Project Abstract New insights from our studies and others indicate that the gastric mucosa may sense overall energy balance and control metabolic rate through fine-tuning the production of two counteracting hormones: ghrelin and nesfatin-1, in X/A like cells. Ghrelin, a 28-amino acid gastric peptide hormone, was originally identified as an orexigenic factor, and is the only known circulating hormone able to initiate food intake.

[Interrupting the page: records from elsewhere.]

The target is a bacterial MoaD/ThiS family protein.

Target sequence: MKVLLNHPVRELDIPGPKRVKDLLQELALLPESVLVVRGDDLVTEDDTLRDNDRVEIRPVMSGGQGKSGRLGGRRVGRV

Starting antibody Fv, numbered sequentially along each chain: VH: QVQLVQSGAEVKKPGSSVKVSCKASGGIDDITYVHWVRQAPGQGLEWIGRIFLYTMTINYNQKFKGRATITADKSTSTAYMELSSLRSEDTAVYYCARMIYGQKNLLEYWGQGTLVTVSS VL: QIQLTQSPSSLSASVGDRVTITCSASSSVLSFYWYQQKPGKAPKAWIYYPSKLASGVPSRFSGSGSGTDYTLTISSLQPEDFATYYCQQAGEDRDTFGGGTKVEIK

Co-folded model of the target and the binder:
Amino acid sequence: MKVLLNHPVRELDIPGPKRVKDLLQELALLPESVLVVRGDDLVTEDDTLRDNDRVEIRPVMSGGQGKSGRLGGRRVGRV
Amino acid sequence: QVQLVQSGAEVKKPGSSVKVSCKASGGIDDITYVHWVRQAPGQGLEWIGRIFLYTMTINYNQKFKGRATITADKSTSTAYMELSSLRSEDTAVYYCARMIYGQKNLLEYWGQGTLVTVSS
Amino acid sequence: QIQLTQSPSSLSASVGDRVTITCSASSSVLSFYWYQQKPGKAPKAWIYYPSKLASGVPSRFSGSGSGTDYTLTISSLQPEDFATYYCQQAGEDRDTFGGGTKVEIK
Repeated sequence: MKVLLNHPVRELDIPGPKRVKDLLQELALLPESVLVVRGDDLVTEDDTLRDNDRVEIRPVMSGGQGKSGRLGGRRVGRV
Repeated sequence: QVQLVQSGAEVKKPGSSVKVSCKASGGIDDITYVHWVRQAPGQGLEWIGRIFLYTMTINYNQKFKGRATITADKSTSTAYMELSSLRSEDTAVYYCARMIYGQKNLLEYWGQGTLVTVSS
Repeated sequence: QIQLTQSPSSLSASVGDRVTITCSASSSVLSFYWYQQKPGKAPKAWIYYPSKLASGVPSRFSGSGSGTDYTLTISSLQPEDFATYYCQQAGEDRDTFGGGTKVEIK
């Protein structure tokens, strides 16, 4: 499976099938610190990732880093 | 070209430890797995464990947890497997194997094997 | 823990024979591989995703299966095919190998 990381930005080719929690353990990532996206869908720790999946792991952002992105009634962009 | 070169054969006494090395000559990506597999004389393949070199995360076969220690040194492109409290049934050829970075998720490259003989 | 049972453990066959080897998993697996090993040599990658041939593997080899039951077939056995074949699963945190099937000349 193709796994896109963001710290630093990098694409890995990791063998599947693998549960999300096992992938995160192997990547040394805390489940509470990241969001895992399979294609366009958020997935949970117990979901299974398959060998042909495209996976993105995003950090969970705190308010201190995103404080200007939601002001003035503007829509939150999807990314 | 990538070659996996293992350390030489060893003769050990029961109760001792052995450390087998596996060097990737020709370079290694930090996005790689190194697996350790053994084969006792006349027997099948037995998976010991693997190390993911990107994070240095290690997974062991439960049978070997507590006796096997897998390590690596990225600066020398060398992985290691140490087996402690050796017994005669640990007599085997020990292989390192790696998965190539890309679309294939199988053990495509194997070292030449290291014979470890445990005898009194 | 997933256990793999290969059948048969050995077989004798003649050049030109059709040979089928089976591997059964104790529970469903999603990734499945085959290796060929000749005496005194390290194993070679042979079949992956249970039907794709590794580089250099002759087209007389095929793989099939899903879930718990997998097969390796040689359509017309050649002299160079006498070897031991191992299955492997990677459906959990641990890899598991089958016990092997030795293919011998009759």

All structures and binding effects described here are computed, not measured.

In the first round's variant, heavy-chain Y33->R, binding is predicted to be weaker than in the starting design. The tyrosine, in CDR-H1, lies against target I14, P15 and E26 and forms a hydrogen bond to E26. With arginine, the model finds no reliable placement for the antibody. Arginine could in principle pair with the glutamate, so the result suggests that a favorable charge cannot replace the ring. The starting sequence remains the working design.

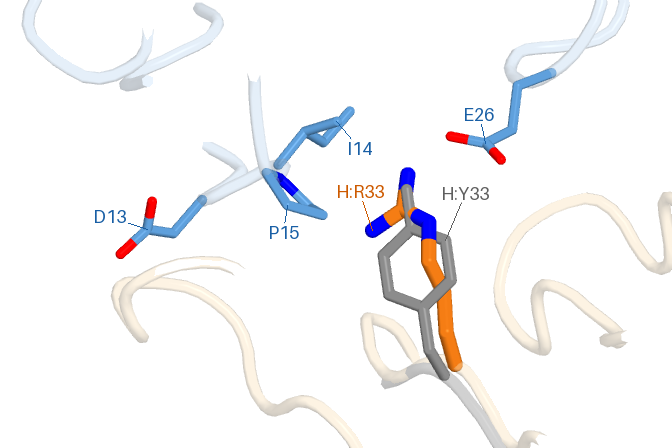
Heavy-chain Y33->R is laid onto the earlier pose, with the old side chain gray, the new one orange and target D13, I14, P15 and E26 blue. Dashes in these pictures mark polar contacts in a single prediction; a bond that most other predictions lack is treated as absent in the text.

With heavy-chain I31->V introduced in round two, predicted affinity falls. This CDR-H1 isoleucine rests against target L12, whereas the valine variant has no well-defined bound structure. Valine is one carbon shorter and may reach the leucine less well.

X/A like cells has been discovered to also secrete the anorexigenic hormone nesfatin-1. Our data indicate that the balance of ghrelin and nesfatin-1 secretion regulates nutrient intake. Our studies also indicate that the mechanistic target of rapamycin (mTOR) signaling pathway in the gastric mucosa plays a critical role in the coordination of nutrient availability, ingestive behavior and metabolic activity. Based on these observations, we hypothesize that mTOR signaling regulates fuel sensing via gastric X/A like endocrine cells. This signaling pathway coordinates overall energy balance by differential regulation of the orexigenic hormone ghrelin and the anorexigenic hormone nesfatin-1. We propose 3 specific aims to investigate the function of the gastric mTOR pathway in the production of these peptides and thus their effects on appetite control and energy expenditure. Aim 1 is designed to test the hypothesis that organismal fuel status affects phosphorylation of mTOR in gastric X/A like cells, and that mTOR signaling differentially regulates ghrelin and nesfatin-1 production. Aim 2 will first examine the alternative AMPK-HDAC5-mTOR signaling pathway in the regulation of ghrelin and nesfatin-1. We will then test the hypothesis that S6K1 and 4EBP1 are mTOR downstream molecules regulating the reciprocal translation of ghrelin and nesfatin-1. Aim 3 will demonstrate that gastric mTOR signaling affects food intake, energy expenditure and body weight in mice vial acyl-ghrelin and nesfatin-1. Completion of this proposal will advance our understanding of the interaction between gastric X/A like cells and nutrient intake. These findings suggest a completely new therapeutic approach directed at gastric sites.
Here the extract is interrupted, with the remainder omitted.